The danger that arises if such justification is not possible was recently demonstrated in this Federal Court case. In September 2014, the employer announced a restructure that would result in around 100 workers losing their jobs. Redundancies were to be determined based on scores awarded to employees in four criteria:
- performance reviews;
- performance management;
- skills/competencies; and
- attitude.
Following his assessment by multiple managers, Mr S, an executive member of the CFMEU, was selected for redundancy. The CFMEU challenged the redundancy of Mr S on his behalf, alleging that he had been made redundant because of his union activities.
While the Court was satisfied with the decision making process of two of his three managers, it upheld the CFMEU’s claim, noting the consistently low scores attributed to Mr S for his “attitude” by the other manager, Mr F. The Court held that “Mr [F did not concentrate] as he should have… on [Mr S’s] performance as an employee and his attitude and manner more generally. Instead…Mr [F] was distracted from that course by his difficult relationship with Mr [S], which stemmed from his terse dealings with him as a CFMEU executive member”.
4: Same same, but different… there is a difference between the exercise of a workplace right and the impact of the exercise of a workplace right… for now
In a decision which could limit the scope of operation of the general protections regime, the Full Court of the Federal Court has held that adverse action is not taken against an employee if that employee is dismissed due to the impact on the employer of the employee exercising a workplace right, rather than due to the exercise of that workplace right itself.

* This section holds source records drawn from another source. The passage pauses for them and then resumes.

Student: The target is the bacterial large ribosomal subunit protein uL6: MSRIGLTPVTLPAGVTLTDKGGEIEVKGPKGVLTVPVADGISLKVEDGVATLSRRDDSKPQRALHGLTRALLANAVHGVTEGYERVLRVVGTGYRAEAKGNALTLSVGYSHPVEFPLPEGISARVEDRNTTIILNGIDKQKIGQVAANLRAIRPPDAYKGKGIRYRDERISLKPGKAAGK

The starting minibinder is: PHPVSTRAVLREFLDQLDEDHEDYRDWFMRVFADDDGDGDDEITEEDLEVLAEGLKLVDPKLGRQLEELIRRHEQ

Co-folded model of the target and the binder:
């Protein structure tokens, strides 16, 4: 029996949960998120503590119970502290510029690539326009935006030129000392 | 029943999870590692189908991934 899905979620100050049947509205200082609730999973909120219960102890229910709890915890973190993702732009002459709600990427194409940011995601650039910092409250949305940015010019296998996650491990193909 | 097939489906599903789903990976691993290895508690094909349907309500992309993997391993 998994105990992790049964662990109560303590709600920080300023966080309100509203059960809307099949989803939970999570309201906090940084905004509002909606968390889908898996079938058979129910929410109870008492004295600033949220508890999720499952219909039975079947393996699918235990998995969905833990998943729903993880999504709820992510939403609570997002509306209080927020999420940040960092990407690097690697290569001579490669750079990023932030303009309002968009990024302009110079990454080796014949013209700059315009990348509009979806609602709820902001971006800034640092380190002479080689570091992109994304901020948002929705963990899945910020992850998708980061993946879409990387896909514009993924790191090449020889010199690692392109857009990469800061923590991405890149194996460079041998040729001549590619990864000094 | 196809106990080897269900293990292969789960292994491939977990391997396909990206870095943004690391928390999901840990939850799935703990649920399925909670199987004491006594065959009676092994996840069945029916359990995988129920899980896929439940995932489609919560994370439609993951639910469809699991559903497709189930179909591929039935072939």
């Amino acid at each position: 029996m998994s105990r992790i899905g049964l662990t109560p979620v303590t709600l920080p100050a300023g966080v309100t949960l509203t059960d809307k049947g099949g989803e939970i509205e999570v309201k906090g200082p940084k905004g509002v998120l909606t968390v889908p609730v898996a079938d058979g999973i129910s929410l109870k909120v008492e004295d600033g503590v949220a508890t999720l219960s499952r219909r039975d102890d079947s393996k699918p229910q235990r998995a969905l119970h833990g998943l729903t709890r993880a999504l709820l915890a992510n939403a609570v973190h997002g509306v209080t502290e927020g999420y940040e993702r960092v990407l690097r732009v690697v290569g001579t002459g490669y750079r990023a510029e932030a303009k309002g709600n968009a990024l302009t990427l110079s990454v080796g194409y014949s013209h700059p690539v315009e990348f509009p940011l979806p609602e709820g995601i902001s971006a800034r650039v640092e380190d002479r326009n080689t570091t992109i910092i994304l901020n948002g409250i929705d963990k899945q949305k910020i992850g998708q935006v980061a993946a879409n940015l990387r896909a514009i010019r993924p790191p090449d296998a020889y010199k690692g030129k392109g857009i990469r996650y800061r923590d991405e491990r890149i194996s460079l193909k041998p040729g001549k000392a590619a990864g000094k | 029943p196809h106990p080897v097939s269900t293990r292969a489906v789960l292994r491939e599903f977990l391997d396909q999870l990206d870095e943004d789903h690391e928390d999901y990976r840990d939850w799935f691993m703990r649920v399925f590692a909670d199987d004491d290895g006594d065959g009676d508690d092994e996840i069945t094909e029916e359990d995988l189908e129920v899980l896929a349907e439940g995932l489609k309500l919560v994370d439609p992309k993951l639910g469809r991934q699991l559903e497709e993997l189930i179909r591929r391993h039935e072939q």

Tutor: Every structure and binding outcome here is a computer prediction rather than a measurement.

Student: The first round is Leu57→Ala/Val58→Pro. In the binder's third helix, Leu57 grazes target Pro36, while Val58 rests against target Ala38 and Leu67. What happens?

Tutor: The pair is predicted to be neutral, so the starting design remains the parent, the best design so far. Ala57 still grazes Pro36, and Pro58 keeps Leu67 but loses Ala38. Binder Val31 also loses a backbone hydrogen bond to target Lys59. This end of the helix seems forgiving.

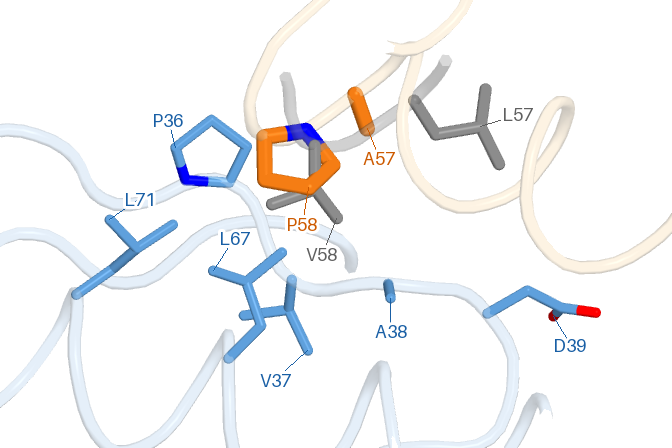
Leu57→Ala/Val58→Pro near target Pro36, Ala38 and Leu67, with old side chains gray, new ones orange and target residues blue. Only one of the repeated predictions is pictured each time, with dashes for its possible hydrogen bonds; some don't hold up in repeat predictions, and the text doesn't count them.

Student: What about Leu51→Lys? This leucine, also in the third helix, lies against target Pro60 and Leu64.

That case involved an employee, Mr M, being moved from a weekend to weekday roster after failing to present for weekend shifts due to illness (the “First Decision”). After some months, Mr M was moved back to weekend shifts, on the condition that he agree to provide a medical certificate for future absences due to illness. Following a subsequent absence, Mr M failed to provide a medical certificate, and was moved back to weekday shifts (the “Second Decision”).
By majority, the Full Court of the Federal Court held that neither of the Decisions contravened the general protections regime. Highlighting the importance of the “subjective reasons for action of the decision-maker”, the majority upheld the original finding that:
- the First Decision was made because of the “lack of predictability” in Mr M’s attendance on weekend shifts;5 and
- the Second Decision was made because Mr M failed to notify his absence in accordance with the agreement and, taking into account Mr M’s history, the employer had reason to doubt that his absence was due to illness.
The Court accepted that, in making the Decisions, the employer was concerned only with the implications of Mr M’s absences, rather than his right to be absent from work on personal leave.
The distinction between the impact and exercise of a workplace right is complex and evolving. We will be following its development with interest, particularly given the CFMEU is seeking to appeal this decision in the High Court.
If the distinction is ultimately upheld, employers may be able to successfully defend a general protections claim despite:
- the employee exercising a workplace right; and
- adverse action having being taken,
if the employee’s exercise of that right negatively impacts the business and that impact is the subjective reason for the adverse action being taken.